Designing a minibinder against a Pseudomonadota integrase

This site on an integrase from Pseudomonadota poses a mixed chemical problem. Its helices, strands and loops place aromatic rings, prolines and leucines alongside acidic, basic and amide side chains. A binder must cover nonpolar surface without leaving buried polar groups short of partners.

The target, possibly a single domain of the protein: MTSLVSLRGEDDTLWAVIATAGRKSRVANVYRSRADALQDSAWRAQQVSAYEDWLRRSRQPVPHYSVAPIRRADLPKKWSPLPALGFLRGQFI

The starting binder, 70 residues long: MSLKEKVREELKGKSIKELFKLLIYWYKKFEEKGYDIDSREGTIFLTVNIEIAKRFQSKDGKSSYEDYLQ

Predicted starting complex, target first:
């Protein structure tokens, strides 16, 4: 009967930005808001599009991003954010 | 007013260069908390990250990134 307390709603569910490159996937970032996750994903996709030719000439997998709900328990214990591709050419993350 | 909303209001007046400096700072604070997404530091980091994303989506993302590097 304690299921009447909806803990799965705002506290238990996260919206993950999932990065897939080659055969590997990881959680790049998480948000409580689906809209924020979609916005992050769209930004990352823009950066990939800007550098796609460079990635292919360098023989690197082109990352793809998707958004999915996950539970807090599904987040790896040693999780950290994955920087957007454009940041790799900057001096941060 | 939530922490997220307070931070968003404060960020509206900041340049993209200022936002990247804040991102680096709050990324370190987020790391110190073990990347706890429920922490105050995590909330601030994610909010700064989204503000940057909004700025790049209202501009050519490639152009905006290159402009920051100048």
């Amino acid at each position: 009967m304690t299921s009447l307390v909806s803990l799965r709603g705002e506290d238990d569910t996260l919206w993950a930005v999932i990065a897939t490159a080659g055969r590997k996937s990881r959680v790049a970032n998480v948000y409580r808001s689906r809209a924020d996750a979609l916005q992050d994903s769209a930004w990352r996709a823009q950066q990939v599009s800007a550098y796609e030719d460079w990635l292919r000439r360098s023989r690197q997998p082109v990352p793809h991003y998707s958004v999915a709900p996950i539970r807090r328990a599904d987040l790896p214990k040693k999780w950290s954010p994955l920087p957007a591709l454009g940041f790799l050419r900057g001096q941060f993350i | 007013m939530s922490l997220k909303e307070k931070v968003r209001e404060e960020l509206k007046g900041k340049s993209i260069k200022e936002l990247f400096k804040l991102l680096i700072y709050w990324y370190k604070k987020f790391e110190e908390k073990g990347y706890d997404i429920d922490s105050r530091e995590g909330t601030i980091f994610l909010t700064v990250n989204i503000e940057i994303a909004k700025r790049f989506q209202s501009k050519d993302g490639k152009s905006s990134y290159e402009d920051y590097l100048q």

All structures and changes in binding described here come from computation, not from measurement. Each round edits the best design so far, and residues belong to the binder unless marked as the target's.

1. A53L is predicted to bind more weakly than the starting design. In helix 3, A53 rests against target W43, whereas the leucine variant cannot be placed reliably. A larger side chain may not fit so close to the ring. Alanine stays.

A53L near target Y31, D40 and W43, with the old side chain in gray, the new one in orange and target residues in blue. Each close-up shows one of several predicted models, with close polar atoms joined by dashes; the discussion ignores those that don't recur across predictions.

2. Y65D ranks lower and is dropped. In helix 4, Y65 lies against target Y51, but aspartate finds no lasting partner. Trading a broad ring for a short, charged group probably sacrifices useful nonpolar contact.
^^^^
▸ **TASK DESCRIPTION**: Each line from the start of the records through the line holding "Predicted starting complex, target" must be returned exactly; nothing else belongs in the answer.

▸ **ANSWER SECTION**:
Designing a minibinder against a Pseudomonadota integrase

This site on an integrase from Pseudomonadota poses a mixed chemical problem. Its helices, strands and loops place aromatic rings, prolines and leucines alongside acidic, basic and amide side chains. A binder must cover nonpolar surface without leaving buried polar groups short of partners.

The target, possibly a single domain of the protein: MTSLVSLRGEDDTLWAVIATAGRKSRVANVYRSRADALQDSAWRAQQVSAYEDWLRRSRQPVPHYSVAPIRRADLPKKWSPLPALGFLRGQFI

The starting binder, 70 residues long: MSLKEKVREELKGKSIKELFKLLIYWYKKFEEKGYDIDSREGTIFLTVNIEIAKRFQSKDGKSSYEDYLQ

Predicted starting complex, target first:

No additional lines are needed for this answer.